This is the beginning of my untitled SNI.

Store-fronts and houses have long since morphed into tall, skeletal trees, that look like brittle bones in the pale sunlight. I won't mention it to my brother, but I have a feeling we've been driving around in circles. If I had a quarter for every time the car drifted pass the lake, I would be a very rich woman.

We were obviously lost, but Allan was just like every other member of his species. He was hell-bent on finding his way back onto the main road, without any help. Which meant no maps, and no stopping to ask for directions.

"You must really like that giant rock," I said, turning so that I was facing him. His eyes never left the road, but I could see the frustration boiling deep within them.

"Why do you say that?" he asked, dryly.

"Maybe because we passed it like three thousand times."

Allan gripped the steering-wheel even tighter. "No, we haven't."

"Yes, we have."

"We're not lost, okay."

I could feel my lips pulling up at the corners. "I didn't say we were."

"I know. You implied it."

"Did I?" I leaned back in my seat, and put my feet up on the dashboard.

Allan nodded. "And maybe it wasn't the same giant rock. There could be a lot out here. You never know."

"True, true. But not all of them would say Johnny plus Sam forever."

"You don't know that."

"You're right," I said, sighing. "But one thing I know for sure is that Annie is freaking out right now."

Allan reached over and tucked a strand of hair behind my ear, like he used to do when we were little kids.

"Don't worry," he said. "We'll get there soon. I promise."

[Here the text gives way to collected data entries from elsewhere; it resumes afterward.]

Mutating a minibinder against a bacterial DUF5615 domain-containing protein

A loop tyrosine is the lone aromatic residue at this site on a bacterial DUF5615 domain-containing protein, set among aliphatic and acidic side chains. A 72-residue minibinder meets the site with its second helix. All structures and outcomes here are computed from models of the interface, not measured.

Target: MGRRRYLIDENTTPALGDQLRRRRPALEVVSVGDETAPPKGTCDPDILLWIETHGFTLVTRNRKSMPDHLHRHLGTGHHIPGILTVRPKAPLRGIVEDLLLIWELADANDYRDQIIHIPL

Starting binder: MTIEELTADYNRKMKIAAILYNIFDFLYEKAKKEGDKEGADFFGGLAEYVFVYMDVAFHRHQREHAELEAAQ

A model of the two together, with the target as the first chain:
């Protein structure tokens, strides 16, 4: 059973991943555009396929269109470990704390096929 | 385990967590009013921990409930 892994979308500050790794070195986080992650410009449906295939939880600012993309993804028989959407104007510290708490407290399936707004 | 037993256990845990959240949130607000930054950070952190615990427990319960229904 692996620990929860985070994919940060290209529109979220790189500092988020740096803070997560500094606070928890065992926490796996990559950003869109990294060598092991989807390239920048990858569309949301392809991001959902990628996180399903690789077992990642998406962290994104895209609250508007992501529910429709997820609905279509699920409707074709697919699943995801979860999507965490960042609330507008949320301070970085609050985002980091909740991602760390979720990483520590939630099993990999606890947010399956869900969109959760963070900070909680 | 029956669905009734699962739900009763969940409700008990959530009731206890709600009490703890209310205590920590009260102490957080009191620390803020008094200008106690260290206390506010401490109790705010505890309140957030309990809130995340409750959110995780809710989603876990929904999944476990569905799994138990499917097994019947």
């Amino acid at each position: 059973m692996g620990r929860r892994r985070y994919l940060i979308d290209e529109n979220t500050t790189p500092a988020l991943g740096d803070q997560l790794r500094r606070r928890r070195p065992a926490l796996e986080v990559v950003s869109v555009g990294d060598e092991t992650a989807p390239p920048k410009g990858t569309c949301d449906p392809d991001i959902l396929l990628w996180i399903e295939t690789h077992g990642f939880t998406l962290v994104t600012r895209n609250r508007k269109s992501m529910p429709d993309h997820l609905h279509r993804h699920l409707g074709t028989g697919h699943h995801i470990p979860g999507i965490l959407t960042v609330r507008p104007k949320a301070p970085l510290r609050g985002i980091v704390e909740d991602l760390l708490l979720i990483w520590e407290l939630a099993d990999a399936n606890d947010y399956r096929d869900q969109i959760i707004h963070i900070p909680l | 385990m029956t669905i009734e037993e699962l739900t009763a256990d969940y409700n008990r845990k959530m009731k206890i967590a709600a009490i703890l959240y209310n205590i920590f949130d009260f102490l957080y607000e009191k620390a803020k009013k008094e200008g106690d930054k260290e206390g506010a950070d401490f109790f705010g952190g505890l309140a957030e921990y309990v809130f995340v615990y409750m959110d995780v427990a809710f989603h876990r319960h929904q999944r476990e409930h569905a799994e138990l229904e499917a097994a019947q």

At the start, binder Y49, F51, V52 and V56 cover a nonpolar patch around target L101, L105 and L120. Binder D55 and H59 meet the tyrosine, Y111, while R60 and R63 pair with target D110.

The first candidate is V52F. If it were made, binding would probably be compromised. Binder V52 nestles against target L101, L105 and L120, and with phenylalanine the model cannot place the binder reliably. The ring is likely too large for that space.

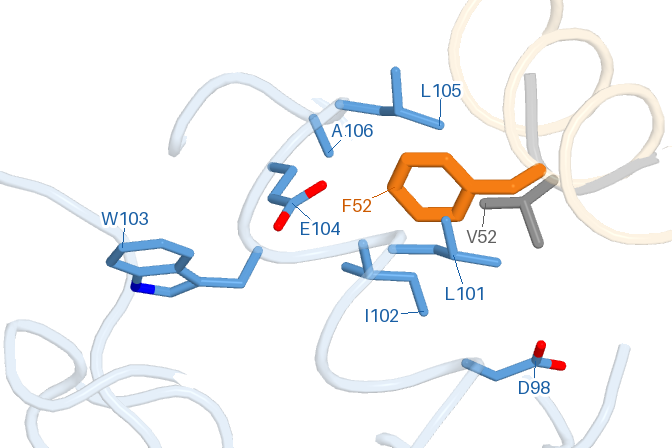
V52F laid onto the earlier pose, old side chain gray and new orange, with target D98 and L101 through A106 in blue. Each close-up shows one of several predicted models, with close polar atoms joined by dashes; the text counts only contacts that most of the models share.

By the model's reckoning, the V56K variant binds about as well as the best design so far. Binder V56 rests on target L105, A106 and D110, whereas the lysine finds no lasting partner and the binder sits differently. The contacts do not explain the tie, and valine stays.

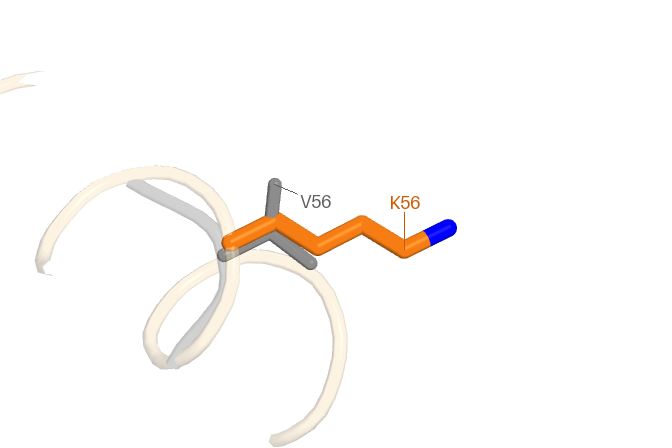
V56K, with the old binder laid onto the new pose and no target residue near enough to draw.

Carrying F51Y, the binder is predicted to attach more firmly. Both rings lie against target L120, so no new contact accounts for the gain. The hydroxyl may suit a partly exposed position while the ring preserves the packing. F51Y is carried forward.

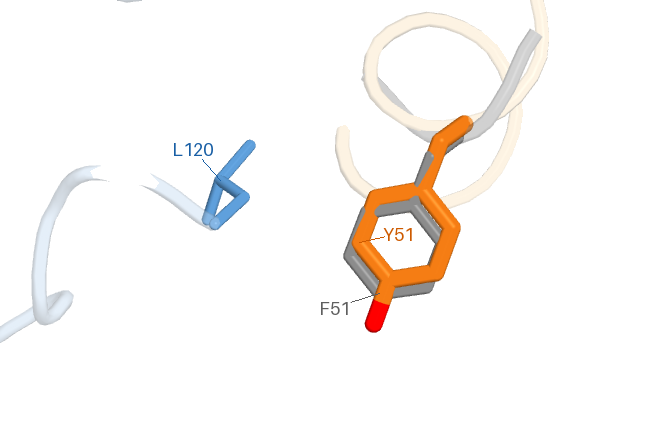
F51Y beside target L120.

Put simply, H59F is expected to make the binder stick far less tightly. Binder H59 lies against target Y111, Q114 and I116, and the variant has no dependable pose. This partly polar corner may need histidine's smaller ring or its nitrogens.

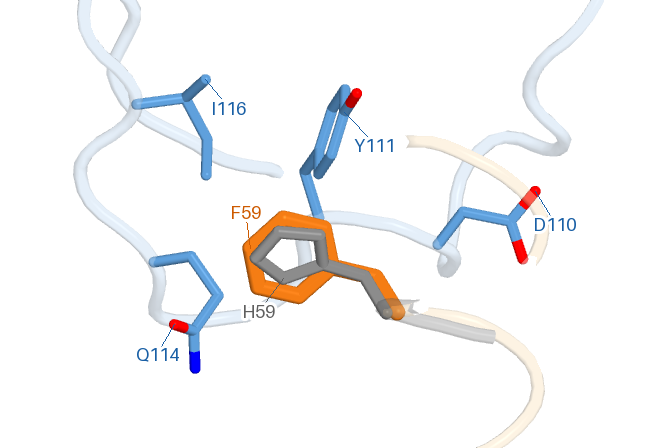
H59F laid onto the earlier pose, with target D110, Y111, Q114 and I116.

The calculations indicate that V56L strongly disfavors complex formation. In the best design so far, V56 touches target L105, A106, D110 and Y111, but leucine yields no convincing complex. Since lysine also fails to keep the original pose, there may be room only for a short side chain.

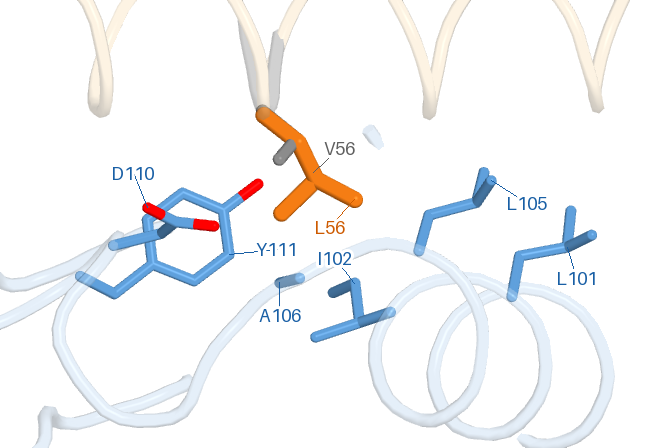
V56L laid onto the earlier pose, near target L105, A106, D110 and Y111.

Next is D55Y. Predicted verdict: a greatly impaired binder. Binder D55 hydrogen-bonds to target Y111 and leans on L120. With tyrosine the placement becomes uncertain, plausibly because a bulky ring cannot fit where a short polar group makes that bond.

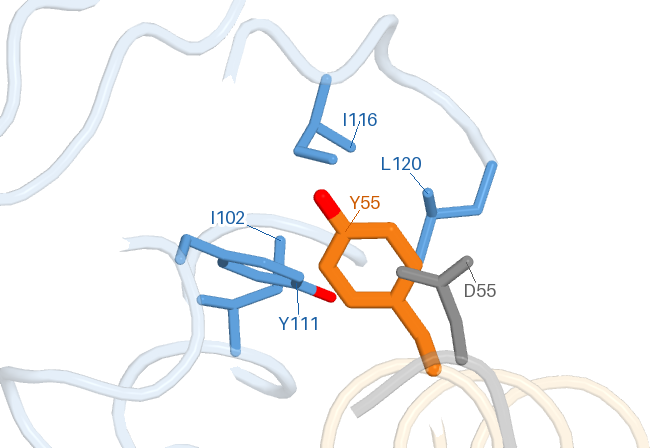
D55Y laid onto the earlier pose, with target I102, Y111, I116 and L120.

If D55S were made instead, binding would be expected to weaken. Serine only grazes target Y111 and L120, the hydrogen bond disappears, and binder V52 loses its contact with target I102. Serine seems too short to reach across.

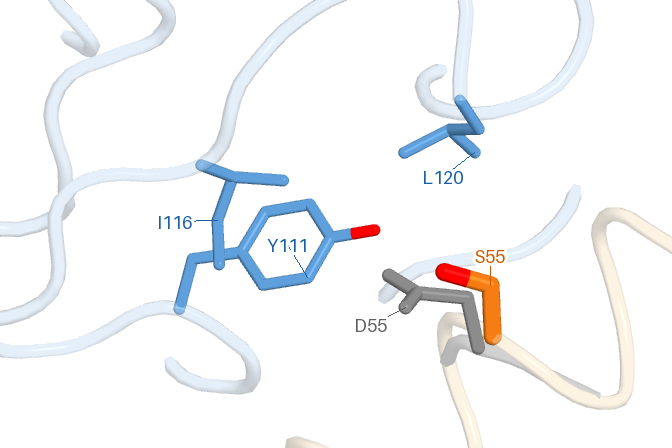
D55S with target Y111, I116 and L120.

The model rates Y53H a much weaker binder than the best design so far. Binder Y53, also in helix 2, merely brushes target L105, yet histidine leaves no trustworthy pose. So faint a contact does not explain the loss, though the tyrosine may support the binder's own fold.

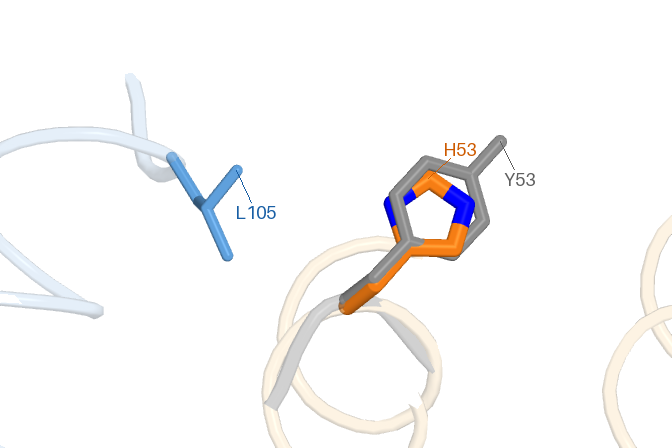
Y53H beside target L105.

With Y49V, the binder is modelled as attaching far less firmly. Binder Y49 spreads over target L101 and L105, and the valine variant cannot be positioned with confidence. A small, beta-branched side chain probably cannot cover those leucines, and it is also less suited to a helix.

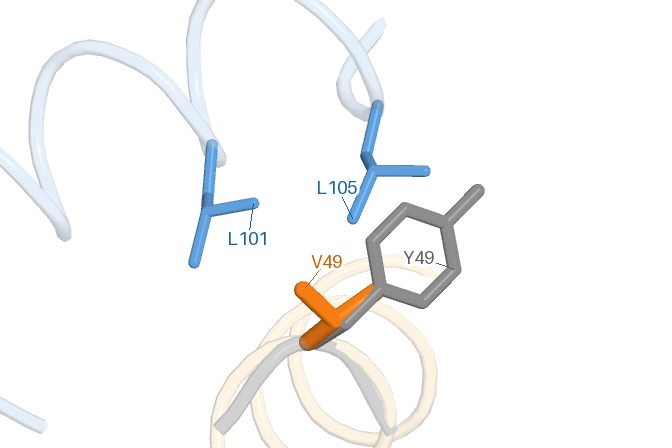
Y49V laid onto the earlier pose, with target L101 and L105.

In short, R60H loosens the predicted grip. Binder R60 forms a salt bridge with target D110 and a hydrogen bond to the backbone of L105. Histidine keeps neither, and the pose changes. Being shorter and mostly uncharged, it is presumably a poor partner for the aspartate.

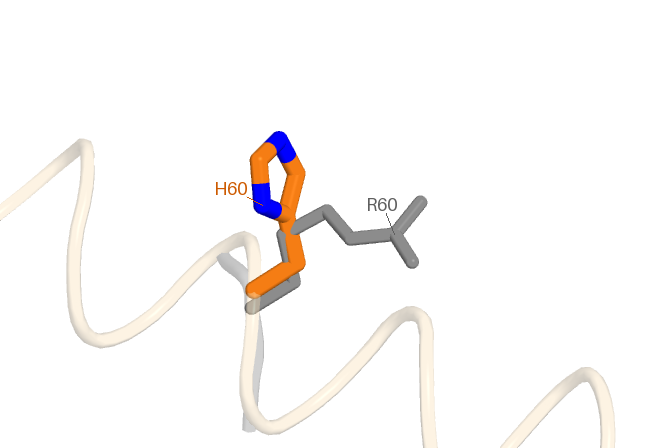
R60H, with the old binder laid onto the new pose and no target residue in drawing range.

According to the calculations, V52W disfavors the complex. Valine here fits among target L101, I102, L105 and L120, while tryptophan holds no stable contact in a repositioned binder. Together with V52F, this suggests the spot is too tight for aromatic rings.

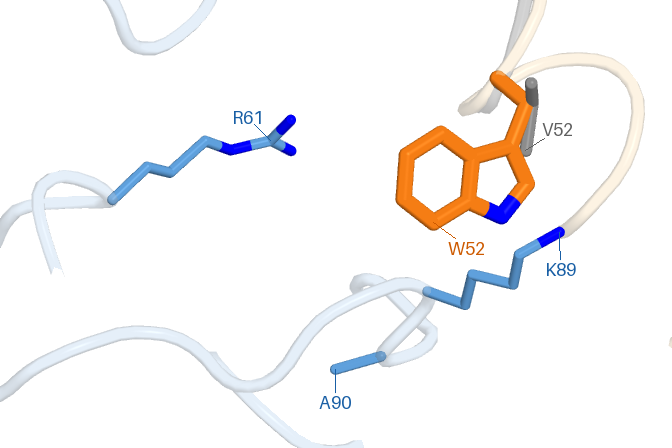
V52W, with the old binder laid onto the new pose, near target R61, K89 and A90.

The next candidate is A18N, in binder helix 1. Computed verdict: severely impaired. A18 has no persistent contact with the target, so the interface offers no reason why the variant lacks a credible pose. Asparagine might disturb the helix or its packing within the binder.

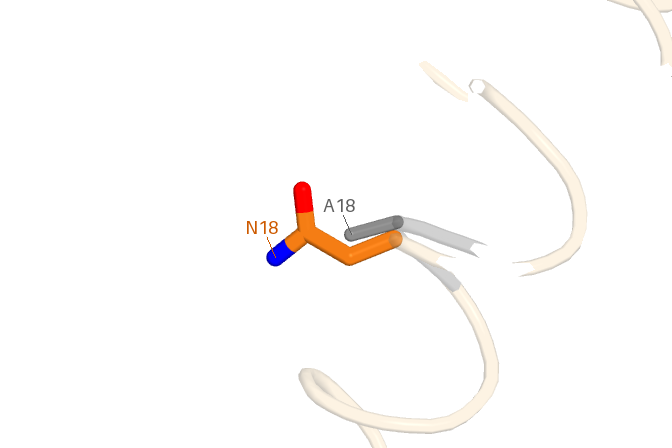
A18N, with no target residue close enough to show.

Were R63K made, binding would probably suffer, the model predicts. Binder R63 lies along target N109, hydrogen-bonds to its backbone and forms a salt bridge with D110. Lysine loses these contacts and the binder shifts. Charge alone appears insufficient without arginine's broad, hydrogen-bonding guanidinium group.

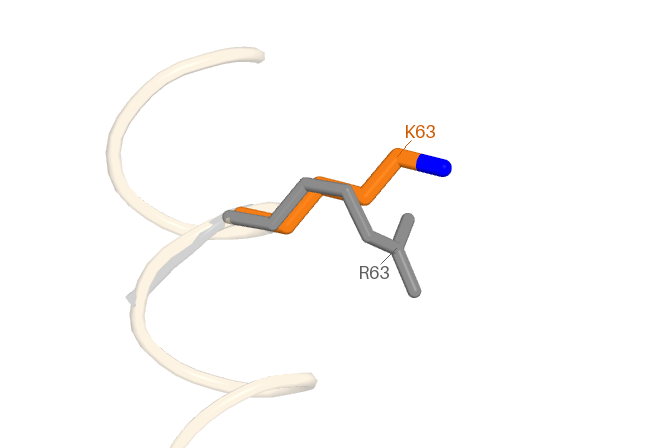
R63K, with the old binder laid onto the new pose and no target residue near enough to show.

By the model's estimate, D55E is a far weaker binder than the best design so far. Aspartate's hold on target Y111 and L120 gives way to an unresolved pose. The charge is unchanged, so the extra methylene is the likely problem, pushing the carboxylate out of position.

I wanted to tell him not to make promises he couldn't keep but I was tired of talking, and all I could think about was Annie, our mother's mother. Not our grandmother. She hated that word because it made her feel old. So we called her Annie, all the time, even though we were taught that it was disrespectful to call an adult by their first name. But we respected Annie. Besides our aunt Jo and uncle Ben, she was the only family we had left.

All the rest were buried in the cemetery along with our mother and father.


LOVE LOVE LOVE this: "Store-fronts and houses have long since morphed into tall, skeletal trees, that look like brittle bones in the pale sunlight"

And amazing last sentence.


Loved the description here, loved the sibling banter. Cute!


This read so smoothly and realistic! I liked it a lot!


Very well written and I'm immediately curious. I also love the bickering about being lost... sounds so familiar to me...except in our car it isn't usually so good natured haha


I love your writing. Always. I have not yet seen a snippet that I don't like.

Also, YOU'RE READING JELLICOE ROAD OMG OMG OMG. Tell me how you like it! :D


Such smooth, clear, and fluid writing! You have definite skill, m'dear :)


Clem: Thanks! Your suggestion to make that the first sentence was a good one.

MT: Yay! I was hoping I got the sibling banter right, because I'm an only child.

Vero: Thanks!

Kristin: This really made my day! Thanks for reading! And I finished Jellicoe Road a while back. I just haven't got around to changing the picture. I LOVED it. Very beautifully written and Jonah *squeals* Wow, that was just an awesome book.

Melissa: Aw, thanks!


Very nicely done. I love the details and the dialogue rings true...I'm curious to see how this pans out.